1Spatial correlation between biodiversity value and vulnerability
2Displacement or inhibition of biodiversity loss by new reserves
3Spatial variance of vulnerability
4Uncertainty in vulnerability estimates
We limited the factors to focus on those not already investigated plus vulnerability variance, which interacts directly with the remaining factors.
We measured the influence of these factors on the relative performance of MinLoss and MaxGain in terms of retention, that is, the proportion of biodiversity value in our hypothetical study region still extant after 10 years of simulated, interacting habitat loss, and reservation.
We interpreted our results by providing rules of thumb for conservation practitioners to apply in deciding whether to: (1) take conservation actions based on the available information on vulnerability; (2) improve information on vulnerability; or (3) discard information on vulnerability and prioritize solely on biodiversity benefit.

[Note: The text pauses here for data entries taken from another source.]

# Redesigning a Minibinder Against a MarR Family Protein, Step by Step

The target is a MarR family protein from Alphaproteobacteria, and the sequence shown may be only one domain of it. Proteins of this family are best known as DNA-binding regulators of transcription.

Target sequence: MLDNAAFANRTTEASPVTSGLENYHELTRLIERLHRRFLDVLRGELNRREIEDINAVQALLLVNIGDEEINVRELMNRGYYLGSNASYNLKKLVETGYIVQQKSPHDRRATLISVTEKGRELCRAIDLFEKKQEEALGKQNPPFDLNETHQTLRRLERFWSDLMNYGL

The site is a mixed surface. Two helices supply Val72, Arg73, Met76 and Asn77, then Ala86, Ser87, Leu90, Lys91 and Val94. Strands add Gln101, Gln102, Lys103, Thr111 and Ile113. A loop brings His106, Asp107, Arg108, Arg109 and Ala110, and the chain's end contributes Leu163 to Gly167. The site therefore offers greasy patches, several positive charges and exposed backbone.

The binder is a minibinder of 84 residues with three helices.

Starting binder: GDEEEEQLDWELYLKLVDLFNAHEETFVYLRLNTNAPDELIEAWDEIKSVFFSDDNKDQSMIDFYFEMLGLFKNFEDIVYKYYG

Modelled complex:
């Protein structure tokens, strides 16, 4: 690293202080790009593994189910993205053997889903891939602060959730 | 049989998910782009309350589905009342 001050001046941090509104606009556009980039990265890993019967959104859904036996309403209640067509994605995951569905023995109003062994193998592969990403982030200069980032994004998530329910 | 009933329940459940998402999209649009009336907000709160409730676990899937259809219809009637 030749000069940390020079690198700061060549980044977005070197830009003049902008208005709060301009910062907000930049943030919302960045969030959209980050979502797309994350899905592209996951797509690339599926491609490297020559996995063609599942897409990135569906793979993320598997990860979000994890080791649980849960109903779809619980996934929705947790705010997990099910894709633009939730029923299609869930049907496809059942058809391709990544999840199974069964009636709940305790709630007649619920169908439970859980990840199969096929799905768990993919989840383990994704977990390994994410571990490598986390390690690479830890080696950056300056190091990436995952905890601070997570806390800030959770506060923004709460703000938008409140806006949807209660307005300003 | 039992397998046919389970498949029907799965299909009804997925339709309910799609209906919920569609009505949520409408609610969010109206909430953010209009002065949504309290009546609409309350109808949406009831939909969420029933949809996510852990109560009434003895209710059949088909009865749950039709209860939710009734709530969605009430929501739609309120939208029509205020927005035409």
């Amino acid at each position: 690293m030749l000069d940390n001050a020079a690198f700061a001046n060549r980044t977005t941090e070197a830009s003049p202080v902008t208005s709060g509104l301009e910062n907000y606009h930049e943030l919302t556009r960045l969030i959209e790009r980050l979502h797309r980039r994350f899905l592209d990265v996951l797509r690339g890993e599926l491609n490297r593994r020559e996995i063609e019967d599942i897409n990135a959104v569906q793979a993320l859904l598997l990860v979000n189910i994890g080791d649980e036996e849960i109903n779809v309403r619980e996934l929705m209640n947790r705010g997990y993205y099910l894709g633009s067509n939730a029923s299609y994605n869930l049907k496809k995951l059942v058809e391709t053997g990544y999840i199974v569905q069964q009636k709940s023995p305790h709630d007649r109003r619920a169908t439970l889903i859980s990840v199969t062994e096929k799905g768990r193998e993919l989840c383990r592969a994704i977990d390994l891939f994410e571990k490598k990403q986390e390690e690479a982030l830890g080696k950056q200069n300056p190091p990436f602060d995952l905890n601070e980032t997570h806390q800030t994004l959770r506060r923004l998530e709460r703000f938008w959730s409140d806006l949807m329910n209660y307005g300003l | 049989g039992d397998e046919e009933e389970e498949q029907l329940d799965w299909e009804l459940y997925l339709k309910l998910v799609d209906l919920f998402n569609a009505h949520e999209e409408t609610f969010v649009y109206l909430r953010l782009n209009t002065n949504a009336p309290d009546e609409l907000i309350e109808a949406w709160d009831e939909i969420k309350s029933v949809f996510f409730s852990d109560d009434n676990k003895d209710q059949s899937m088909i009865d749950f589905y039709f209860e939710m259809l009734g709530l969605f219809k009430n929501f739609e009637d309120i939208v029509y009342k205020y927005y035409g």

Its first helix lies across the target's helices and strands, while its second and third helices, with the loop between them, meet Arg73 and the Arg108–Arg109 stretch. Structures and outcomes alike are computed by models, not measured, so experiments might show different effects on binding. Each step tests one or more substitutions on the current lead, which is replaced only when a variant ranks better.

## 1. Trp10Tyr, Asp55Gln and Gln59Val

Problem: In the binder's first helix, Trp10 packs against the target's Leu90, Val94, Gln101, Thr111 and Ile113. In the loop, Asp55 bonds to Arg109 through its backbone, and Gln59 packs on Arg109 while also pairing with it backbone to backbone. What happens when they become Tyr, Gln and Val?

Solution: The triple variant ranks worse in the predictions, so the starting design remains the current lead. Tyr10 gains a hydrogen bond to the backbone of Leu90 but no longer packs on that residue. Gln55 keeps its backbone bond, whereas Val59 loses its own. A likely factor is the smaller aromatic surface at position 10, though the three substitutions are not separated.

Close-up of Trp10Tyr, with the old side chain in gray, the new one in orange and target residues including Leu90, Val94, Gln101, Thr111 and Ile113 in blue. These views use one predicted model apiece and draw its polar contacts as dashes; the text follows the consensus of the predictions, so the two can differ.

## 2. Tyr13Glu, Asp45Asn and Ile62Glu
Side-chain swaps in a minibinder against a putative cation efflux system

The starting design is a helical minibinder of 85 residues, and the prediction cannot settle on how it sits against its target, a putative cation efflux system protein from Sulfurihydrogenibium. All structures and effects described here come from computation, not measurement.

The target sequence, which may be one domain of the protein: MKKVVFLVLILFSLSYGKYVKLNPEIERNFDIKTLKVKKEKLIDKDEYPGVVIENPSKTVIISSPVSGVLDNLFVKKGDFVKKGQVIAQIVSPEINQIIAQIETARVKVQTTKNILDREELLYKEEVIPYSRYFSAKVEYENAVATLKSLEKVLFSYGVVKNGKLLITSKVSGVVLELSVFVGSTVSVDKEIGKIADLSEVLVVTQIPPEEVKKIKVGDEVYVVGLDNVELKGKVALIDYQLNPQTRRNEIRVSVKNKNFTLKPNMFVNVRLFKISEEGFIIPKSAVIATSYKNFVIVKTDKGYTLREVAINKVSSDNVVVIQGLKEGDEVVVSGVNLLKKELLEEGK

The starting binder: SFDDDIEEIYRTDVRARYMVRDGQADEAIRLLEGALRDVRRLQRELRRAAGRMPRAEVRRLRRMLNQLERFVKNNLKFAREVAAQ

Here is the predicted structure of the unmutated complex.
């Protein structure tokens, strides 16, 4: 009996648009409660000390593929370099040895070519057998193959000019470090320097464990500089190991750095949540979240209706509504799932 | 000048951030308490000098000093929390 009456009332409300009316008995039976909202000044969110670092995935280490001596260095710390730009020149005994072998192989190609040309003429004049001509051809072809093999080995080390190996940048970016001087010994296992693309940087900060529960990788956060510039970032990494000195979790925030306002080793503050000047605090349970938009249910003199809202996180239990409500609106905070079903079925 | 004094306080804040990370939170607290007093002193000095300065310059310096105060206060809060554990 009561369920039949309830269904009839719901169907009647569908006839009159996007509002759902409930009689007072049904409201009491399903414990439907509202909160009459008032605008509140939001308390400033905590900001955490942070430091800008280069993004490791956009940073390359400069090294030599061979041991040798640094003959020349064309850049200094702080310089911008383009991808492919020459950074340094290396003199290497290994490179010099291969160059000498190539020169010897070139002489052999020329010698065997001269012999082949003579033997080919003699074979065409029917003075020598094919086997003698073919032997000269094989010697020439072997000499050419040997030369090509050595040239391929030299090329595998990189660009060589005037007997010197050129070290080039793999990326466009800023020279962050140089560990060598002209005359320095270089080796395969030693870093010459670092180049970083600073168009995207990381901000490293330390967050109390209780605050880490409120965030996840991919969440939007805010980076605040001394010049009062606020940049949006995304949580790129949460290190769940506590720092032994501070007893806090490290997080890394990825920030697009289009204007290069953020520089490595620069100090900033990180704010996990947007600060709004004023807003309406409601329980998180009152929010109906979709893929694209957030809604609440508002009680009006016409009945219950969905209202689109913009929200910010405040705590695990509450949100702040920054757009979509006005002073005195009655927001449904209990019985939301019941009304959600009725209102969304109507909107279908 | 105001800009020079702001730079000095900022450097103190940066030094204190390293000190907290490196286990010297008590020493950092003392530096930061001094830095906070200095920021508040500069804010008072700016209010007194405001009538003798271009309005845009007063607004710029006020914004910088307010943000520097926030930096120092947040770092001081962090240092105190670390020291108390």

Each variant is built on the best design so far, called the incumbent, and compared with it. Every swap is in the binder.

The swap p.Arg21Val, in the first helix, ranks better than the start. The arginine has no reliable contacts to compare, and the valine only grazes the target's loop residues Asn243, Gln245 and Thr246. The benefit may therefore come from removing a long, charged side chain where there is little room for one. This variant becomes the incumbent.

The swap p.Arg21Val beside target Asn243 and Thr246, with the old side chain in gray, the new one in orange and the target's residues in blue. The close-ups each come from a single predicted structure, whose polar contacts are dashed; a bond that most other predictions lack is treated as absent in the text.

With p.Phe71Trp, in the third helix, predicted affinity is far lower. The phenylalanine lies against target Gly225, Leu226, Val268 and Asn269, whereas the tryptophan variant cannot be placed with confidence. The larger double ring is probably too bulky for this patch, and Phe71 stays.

Our study design (Figure 1) involved simulated landscapes made of environmentally homogeneous habitat patches, which we considered as potential conservation areas. We chose a simulation study because this allowed us complete control over the range of variation in key factors. We expect actual conservation regions to be located within this parameter space. Each landscape was characterized by a level of vulnerability variance among areas and populated by biodiversity features with specific levels of correlation between their abundances and the vulnerability values of areas. For the MinLoss approach, we tested different levels of uncertainty in the vulnerability estimate (MaxGain does not consider vulnerability). Finally, for each combination of uncertainty and variance in vulnerability, we simulated two effects of reservation on habitat loss: displacement and inhibition.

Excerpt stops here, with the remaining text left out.